Rethinking IT Security in the Age of the Cloud

May 2, 2011 Off By David
Object Storage
Grazed from IT Business Edge.  Author: Michael Vizard.

There’s obviously a lot of concern when it comes to the security of public cloud computing services. But there’s also a lot of opportunity to right the mistakes of the past as IT organizations move to embrace what amounts to a fundamentally new approach to enterprise computing.

With that goal in mind, IBM has developed five best practices for public cloud computing that IT organizations should keep in mind as they move to the cloud. Cloud computing, says Harold Moss, IBM CTO for cloud security strategy, is fundamentally more secure than most existing on-premise IT deployments because of the amount of expertise that can be brought to bear on a single deployment and the use of modern security frameworks to safeguard these installations.

In fact, most on-premise IT installations rely on what Moss calls "bolt-on security" versus an approach that builds security into the core of the IT infrastructure by design, which Moss says has been a hallmark of IBM security that harkens all the way back to the mainframe.
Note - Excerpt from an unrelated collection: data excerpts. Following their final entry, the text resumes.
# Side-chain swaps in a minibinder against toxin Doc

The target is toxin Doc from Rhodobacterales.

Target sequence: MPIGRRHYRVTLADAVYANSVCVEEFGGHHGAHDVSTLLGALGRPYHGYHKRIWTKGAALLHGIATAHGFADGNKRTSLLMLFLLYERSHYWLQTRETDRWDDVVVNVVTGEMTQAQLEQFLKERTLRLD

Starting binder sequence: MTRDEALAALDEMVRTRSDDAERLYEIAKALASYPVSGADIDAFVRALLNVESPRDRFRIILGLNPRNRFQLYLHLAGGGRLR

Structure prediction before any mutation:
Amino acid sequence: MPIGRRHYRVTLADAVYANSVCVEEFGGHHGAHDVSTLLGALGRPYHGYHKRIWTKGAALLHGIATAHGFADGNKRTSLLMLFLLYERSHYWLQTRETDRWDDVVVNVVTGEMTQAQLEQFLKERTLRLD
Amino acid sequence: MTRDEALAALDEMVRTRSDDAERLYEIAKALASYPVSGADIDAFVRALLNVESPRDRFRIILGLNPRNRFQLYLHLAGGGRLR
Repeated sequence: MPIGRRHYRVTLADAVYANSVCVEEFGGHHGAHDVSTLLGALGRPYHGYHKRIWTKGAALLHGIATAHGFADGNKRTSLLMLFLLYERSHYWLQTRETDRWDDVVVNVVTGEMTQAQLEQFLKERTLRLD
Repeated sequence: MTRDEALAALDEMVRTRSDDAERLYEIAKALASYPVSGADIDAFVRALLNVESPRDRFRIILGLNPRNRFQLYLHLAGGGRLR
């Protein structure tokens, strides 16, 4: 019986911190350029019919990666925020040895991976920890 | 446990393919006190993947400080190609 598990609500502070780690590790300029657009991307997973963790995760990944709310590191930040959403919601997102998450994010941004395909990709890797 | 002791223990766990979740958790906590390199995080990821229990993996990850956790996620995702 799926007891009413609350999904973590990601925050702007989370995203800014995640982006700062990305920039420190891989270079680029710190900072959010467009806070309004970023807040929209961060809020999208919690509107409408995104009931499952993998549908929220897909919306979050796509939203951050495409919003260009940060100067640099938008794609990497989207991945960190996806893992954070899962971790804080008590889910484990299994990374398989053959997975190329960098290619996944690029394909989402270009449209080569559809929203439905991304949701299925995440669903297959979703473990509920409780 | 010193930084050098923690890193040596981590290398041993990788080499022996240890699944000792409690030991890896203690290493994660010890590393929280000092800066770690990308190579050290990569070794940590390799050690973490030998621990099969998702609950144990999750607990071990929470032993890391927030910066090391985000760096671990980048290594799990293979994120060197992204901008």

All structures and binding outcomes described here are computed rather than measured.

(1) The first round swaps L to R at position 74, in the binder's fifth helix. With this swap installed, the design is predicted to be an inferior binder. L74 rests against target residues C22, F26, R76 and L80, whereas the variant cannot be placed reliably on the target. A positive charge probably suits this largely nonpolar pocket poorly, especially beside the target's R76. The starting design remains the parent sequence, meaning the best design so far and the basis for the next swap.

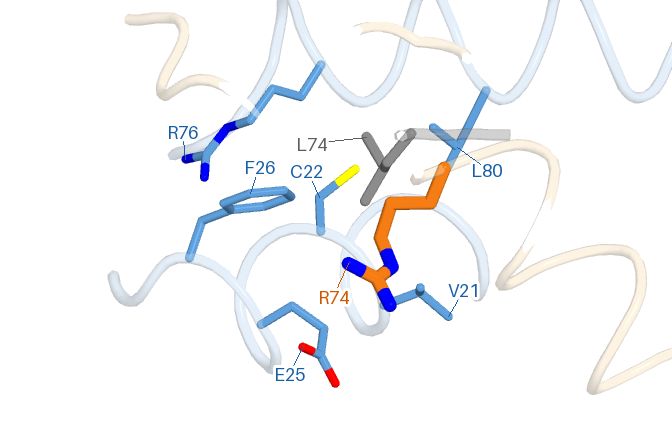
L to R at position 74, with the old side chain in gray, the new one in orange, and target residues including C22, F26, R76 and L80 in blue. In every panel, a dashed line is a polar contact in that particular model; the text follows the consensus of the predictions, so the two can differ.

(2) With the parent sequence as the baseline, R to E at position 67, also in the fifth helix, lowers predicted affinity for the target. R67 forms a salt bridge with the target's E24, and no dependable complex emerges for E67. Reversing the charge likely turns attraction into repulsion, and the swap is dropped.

But that doesn’t mean, adds Moss, that just because an application workload is deployed in a public cloud that the internal IT department is not responsible for managing it. Moss says it’s critical for IT organizations to make sure they have the proper level of controls in place to secure application workloads both inside and outside the enterprise. To that end, internal IT organizations will need access to monitoring tools that allow them to be certain that all the security parameters that have been outlined in the service-level agreement (SLA) are followed.

The biggest issue with security in the cloud, however, may be that security concerns allow IT organizations to avoid having to confront more difficult issues, such as a fundamental inability to effectively manage data in the cloud. Rather than confront those issues directly, it’s simply a lot easier to roll those issues up under security because it allows the internal IT management team to avoid having some difficult conversations with the senior leadership of the business.

But one way or another all of these issues are going to have to be confronted in the months ahead. And the first step to making that happen is to stop making security the scapegoat for everything that is currently wrong with the way we manage internal IT.